Data entries
******
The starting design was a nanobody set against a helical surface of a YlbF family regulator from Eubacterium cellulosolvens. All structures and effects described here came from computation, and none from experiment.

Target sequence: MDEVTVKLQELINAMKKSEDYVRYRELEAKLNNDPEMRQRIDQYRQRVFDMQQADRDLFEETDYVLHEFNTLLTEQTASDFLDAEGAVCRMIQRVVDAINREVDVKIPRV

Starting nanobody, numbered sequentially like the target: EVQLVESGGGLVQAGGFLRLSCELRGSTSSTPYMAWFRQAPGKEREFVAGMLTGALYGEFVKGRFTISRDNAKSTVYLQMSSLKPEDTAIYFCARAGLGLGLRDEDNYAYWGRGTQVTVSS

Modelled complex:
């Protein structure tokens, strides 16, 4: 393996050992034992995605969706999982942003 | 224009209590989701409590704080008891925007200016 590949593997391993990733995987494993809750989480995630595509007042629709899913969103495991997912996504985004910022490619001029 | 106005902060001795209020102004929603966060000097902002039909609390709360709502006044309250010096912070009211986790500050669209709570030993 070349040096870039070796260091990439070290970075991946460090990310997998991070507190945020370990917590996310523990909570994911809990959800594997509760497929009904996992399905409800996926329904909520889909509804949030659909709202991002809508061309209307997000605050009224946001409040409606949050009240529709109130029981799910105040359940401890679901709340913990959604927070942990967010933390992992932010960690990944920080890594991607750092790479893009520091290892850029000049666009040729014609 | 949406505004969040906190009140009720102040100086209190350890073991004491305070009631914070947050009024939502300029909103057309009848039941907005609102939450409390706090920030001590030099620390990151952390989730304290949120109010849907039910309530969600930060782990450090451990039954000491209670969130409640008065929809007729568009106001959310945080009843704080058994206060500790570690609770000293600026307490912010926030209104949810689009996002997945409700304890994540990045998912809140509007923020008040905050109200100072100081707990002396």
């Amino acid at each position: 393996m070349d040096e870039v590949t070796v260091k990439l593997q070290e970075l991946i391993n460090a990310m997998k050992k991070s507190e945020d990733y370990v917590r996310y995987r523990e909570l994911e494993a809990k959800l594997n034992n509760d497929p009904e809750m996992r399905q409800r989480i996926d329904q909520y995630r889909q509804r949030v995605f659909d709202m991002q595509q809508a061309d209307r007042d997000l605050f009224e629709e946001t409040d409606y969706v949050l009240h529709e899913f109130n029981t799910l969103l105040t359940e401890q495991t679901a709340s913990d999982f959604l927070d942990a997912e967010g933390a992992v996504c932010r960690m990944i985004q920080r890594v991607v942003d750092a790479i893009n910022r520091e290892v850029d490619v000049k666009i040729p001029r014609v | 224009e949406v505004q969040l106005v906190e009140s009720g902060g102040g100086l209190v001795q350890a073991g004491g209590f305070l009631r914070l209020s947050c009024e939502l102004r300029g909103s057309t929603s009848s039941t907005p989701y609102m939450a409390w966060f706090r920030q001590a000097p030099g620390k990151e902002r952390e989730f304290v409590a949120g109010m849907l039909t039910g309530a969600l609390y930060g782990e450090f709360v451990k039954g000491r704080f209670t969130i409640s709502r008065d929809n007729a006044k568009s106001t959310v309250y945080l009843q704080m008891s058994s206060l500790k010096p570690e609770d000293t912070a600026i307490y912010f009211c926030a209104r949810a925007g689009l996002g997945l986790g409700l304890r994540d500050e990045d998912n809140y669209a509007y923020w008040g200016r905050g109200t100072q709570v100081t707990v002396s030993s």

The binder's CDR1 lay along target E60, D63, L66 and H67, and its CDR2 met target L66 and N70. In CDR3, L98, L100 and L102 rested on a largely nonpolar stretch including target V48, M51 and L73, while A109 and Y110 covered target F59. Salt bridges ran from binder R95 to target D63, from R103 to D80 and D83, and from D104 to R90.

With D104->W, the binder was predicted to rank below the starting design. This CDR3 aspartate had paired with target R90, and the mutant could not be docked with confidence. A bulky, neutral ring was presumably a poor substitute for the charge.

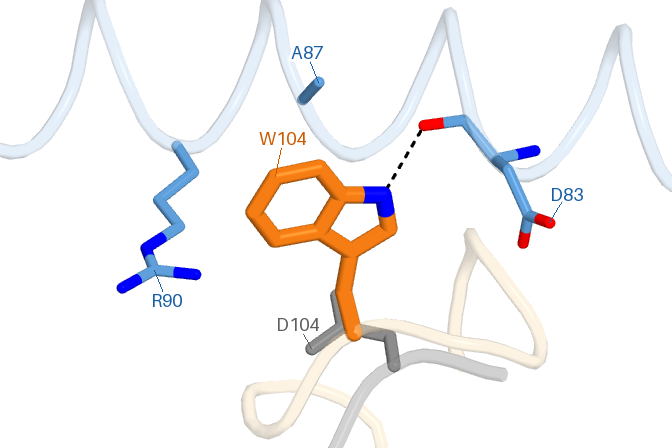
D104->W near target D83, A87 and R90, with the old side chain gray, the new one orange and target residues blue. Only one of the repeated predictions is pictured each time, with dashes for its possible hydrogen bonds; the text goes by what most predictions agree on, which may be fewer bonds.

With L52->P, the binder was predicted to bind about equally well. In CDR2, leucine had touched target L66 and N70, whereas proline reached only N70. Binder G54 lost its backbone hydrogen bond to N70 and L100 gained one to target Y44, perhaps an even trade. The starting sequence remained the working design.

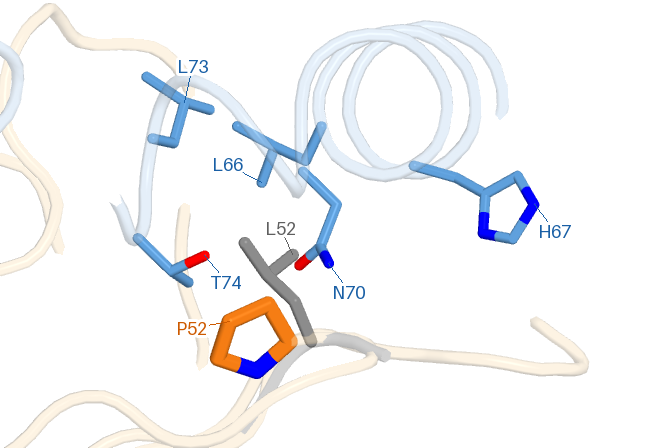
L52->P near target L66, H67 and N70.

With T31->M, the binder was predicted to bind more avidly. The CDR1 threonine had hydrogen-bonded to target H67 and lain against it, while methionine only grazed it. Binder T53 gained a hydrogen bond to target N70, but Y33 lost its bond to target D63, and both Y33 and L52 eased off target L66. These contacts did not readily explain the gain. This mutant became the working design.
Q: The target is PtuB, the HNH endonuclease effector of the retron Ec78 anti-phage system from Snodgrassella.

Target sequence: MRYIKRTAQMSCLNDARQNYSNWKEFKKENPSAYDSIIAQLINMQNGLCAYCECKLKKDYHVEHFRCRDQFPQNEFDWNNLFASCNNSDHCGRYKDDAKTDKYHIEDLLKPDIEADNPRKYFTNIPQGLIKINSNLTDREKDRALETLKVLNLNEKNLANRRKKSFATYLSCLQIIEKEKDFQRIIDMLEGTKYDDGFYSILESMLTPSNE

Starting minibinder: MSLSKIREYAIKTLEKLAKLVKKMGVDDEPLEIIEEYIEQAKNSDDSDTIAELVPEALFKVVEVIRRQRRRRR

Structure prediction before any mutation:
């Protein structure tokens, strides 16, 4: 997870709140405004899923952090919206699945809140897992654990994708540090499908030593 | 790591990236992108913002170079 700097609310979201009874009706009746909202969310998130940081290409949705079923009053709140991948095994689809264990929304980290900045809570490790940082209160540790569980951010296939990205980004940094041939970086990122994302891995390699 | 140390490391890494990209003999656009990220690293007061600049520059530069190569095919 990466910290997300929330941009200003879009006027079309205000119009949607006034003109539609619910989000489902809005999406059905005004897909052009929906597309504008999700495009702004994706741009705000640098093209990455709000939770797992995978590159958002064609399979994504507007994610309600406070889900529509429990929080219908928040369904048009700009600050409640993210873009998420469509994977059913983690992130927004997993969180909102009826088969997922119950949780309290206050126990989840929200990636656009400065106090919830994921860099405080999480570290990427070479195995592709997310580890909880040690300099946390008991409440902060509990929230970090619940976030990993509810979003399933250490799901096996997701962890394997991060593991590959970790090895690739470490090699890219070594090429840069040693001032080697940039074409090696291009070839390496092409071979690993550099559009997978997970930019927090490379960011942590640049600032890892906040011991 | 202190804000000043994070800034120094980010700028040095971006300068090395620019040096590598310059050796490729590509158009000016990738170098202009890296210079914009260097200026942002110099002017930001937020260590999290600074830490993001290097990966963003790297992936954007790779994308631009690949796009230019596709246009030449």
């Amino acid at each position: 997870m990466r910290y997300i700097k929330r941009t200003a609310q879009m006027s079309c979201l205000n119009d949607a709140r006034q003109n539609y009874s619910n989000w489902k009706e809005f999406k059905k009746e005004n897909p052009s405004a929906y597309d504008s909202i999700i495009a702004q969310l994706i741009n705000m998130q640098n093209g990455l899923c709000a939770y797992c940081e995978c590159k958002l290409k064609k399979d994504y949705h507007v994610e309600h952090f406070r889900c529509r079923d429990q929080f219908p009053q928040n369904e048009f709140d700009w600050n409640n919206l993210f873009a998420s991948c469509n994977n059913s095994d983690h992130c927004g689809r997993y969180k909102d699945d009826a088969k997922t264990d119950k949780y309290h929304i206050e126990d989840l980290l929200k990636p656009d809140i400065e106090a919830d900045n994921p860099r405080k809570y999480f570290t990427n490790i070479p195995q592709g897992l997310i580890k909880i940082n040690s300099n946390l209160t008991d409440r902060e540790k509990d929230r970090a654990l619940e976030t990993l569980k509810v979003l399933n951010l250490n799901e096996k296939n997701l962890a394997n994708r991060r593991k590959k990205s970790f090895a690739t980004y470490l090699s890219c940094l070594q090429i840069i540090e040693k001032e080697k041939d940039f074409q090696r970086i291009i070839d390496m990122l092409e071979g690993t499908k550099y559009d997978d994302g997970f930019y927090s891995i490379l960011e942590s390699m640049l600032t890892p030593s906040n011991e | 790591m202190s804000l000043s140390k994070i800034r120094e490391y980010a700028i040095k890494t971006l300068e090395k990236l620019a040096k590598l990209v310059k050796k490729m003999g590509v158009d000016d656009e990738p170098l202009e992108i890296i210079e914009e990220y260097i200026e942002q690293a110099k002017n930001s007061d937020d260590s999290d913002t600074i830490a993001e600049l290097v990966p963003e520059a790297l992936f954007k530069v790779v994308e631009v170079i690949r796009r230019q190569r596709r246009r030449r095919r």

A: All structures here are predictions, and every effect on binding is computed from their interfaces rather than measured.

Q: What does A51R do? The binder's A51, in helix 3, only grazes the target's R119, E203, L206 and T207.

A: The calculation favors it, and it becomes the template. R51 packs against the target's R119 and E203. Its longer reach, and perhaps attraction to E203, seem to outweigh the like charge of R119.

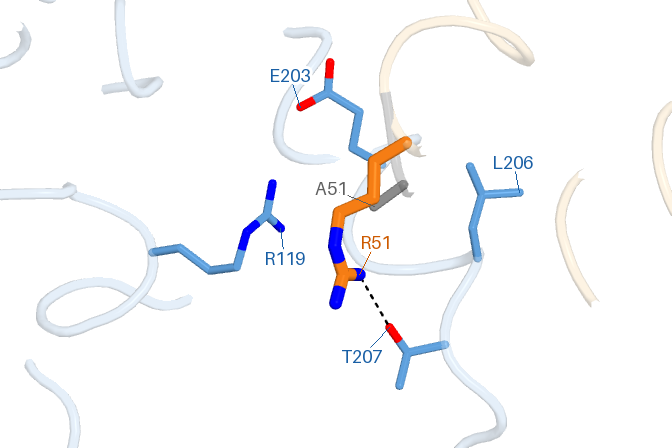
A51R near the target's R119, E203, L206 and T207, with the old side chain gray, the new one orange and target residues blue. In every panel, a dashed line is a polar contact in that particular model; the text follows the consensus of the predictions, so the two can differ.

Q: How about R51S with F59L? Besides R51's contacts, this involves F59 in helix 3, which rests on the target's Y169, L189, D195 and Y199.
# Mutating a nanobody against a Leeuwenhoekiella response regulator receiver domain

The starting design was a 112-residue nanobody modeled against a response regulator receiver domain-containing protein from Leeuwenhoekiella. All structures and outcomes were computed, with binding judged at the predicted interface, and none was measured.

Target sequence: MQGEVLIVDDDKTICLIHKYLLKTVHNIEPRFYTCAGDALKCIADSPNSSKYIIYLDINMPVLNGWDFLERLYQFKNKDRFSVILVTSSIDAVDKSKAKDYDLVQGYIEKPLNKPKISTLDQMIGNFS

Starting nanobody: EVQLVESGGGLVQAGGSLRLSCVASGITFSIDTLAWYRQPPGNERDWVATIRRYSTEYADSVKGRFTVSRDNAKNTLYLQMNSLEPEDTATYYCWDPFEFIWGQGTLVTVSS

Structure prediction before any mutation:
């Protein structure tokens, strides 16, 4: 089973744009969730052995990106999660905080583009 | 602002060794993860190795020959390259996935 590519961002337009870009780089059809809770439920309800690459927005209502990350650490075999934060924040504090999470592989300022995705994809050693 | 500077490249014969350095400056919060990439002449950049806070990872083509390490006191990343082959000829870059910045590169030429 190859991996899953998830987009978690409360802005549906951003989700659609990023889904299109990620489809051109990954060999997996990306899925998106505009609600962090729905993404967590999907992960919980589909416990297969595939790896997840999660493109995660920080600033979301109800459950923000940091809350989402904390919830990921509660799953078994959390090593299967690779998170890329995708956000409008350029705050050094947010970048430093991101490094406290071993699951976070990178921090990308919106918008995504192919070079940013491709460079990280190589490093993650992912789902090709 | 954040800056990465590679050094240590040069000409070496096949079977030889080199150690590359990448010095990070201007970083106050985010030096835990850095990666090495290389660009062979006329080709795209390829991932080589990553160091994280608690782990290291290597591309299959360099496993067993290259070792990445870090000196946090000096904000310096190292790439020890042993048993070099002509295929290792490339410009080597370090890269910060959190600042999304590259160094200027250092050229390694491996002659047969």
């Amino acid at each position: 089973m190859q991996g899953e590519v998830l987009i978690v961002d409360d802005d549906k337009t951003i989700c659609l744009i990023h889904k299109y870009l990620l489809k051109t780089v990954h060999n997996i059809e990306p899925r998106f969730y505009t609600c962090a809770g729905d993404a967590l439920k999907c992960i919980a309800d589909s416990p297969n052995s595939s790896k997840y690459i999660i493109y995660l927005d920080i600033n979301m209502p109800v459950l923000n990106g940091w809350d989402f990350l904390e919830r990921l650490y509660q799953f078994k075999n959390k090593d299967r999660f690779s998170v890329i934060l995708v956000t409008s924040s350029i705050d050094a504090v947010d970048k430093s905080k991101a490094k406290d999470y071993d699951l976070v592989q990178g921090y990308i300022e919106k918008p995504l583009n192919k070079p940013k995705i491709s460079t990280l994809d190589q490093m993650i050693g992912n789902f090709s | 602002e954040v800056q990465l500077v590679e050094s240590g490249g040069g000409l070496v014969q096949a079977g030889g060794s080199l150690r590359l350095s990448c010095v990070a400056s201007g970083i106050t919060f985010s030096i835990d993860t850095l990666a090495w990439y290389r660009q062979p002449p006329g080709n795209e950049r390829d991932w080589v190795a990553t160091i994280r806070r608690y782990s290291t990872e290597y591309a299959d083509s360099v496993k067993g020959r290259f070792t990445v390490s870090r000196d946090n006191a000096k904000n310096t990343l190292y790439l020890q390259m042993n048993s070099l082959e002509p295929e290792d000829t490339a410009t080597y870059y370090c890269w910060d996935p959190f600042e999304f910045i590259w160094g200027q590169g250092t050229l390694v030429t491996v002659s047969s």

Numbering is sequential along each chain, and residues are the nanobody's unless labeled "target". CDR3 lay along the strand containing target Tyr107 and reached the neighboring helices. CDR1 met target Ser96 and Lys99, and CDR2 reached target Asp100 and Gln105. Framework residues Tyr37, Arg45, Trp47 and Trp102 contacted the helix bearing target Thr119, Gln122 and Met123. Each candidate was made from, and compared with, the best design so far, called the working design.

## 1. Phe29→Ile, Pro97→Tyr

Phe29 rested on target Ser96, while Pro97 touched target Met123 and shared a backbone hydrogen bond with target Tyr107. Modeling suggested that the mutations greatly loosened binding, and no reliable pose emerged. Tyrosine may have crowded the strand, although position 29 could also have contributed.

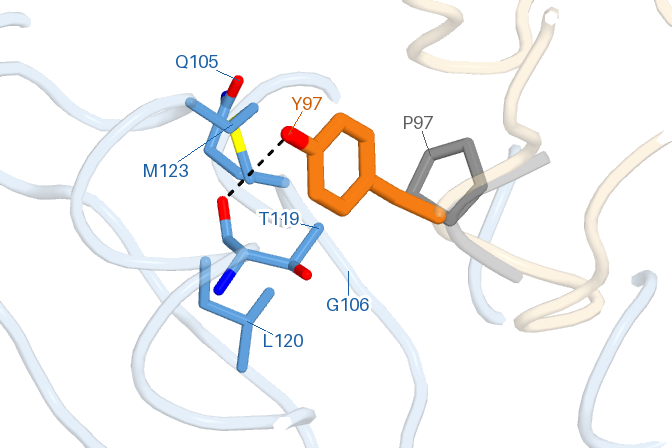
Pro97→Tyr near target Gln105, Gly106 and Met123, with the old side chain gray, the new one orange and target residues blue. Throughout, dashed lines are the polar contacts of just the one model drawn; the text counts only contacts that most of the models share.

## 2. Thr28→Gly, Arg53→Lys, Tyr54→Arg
******
* _BRIEF_
For every line of the data above that contains "receiver", copy that line.

* _SOLUTION FOR THIS EXERCISE_
# Mutating a nanobody against a Leeuwenhoekiella response regulator receiver domain
The starting design was a 112-residue nanobody modeled against a response regulator receiver domain-containing protein from Leeuwenhoekiella. All structures and outcomes were computed, with binding judged at the predicted interface, and none was measured.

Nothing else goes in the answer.